—Eso... eso no está permitido por las reglas del hospital —balbuceó el abogado, con evidente nerviosismo.
Sergio explotó, con el ceño bien marcado.
—¿Y a ti qué te importan las reglas del hospital? ¡Ve y dile al doctor de una vez!
...
Ya en el hospital.
Sergio, impaciente, fue directo a buscar al médico encargado.
—¿No tienen alguna manera de hacer que el viejo despierte? —preguntó con voz dura.
El doctor lo miró, inseguro, tragando saliva.
—Lo siento, señor, el estado del señor César ya...

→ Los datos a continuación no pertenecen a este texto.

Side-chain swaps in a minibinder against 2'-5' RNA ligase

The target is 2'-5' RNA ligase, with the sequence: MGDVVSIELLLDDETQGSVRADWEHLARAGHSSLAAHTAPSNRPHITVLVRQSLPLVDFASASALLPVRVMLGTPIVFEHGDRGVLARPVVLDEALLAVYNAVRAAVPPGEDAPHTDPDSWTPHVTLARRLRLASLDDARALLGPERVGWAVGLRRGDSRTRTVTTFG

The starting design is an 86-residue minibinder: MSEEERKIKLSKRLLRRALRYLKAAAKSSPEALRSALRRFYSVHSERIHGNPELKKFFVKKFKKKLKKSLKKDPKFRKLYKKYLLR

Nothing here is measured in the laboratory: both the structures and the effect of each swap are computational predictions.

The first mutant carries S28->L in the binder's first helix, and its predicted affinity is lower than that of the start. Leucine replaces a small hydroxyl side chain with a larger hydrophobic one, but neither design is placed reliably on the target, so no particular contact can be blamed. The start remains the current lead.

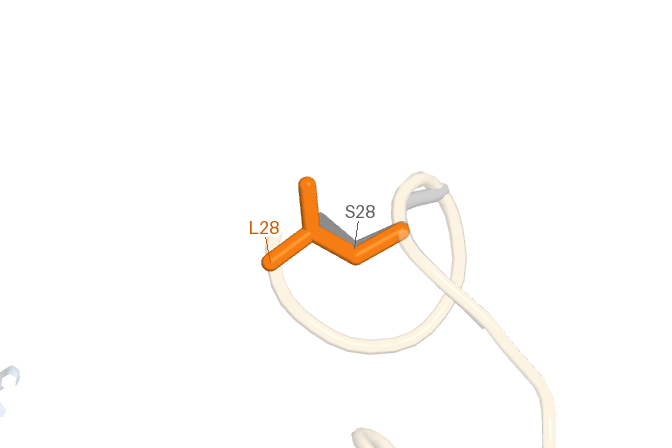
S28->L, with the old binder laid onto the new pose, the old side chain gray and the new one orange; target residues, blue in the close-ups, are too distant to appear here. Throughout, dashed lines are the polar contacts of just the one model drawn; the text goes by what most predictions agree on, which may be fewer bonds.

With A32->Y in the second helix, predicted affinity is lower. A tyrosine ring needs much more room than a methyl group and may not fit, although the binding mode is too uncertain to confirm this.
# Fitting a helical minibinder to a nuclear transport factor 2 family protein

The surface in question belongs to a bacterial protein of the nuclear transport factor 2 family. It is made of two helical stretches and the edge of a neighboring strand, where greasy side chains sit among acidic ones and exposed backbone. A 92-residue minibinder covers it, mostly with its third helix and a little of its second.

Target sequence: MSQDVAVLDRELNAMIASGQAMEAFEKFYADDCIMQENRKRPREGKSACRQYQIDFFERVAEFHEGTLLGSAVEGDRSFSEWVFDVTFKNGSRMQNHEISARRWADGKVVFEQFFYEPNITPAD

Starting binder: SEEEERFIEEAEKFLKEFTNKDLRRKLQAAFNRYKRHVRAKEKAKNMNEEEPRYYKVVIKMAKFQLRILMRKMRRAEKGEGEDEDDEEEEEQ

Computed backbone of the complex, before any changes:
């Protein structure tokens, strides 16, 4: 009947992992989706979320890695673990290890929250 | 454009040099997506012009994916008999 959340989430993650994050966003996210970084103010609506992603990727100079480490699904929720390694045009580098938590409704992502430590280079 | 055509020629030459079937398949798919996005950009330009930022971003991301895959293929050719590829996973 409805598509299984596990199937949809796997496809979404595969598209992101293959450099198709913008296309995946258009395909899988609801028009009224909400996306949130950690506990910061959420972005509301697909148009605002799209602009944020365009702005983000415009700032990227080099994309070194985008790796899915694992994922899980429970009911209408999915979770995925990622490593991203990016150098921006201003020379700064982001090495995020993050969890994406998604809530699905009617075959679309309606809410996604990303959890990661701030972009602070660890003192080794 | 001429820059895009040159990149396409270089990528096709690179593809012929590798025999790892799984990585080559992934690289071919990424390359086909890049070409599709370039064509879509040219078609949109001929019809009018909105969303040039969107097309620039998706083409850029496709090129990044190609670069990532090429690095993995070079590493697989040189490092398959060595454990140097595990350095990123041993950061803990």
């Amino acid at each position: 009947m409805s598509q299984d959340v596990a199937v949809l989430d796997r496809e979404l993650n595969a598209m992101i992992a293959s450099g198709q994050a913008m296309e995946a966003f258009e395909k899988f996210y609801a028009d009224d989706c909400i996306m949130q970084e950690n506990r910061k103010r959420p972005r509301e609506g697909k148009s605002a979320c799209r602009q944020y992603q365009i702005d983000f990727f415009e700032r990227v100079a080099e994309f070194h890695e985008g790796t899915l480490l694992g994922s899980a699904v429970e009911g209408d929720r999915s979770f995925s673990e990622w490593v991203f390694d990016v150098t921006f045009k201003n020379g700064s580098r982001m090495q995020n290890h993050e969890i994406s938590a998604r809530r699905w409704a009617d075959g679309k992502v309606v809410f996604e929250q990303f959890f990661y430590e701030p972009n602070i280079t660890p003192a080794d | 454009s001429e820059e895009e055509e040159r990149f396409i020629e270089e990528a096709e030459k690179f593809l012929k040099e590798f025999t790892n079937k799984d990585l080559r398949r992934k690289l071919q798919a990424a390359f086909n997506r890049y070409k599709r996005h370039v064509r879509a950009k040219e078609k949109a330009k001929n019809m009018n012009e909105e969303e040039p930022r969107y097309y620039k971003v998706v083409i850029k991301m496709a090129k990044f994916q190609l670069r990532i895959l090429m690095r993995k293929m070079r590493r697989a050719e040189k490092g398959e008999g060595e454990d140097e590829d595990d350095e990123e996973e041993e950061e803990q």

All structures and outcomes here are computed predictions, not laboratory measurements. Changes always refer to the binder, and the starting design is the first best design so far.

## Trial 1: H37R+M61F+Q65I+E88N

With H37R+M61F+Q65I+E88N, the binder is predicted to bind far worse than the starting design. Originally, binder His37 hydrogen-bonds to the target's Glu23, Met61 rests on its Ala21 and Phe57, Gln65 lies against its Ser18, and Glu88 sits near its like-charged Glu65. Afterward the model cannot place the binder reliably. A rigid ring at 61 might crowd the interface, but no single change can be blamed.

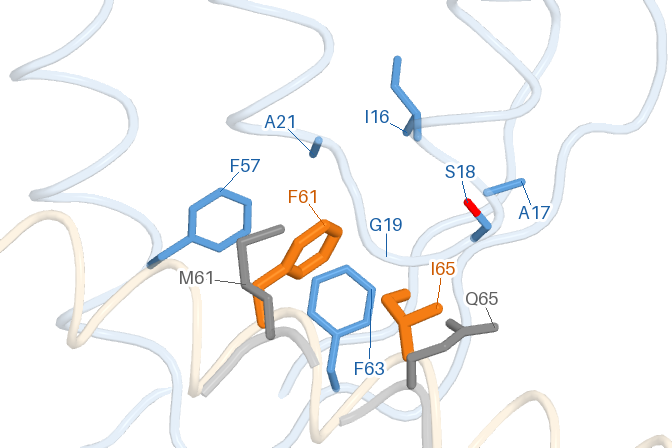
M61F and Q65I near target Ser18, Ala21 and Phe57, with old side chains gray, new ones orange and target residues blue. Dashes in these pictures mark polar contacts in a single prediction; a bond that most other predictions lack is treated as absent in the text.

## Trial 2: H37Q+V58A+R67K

—¡No quiero excusas! ¡Usen el método que sea, pero tiene que despertar! —Sergio apretó los dientes, su mirada se clavaba en el médico con desesperación.
Solo si César despertaba, podía hacer que cambiara el testamento. Que todo volviera a estar bajo su control.
—¿Qué pasa? ¿No te bastó con intentar matarlo una vez? ¿Ahora quieres intentarlo de nuevo? —Agustín apareció, soltando una risa burlona, mientras avanzaba con Fabiola del brazo.
Al haberse declarado la situación crítica, era lógico que todos fueran avisados.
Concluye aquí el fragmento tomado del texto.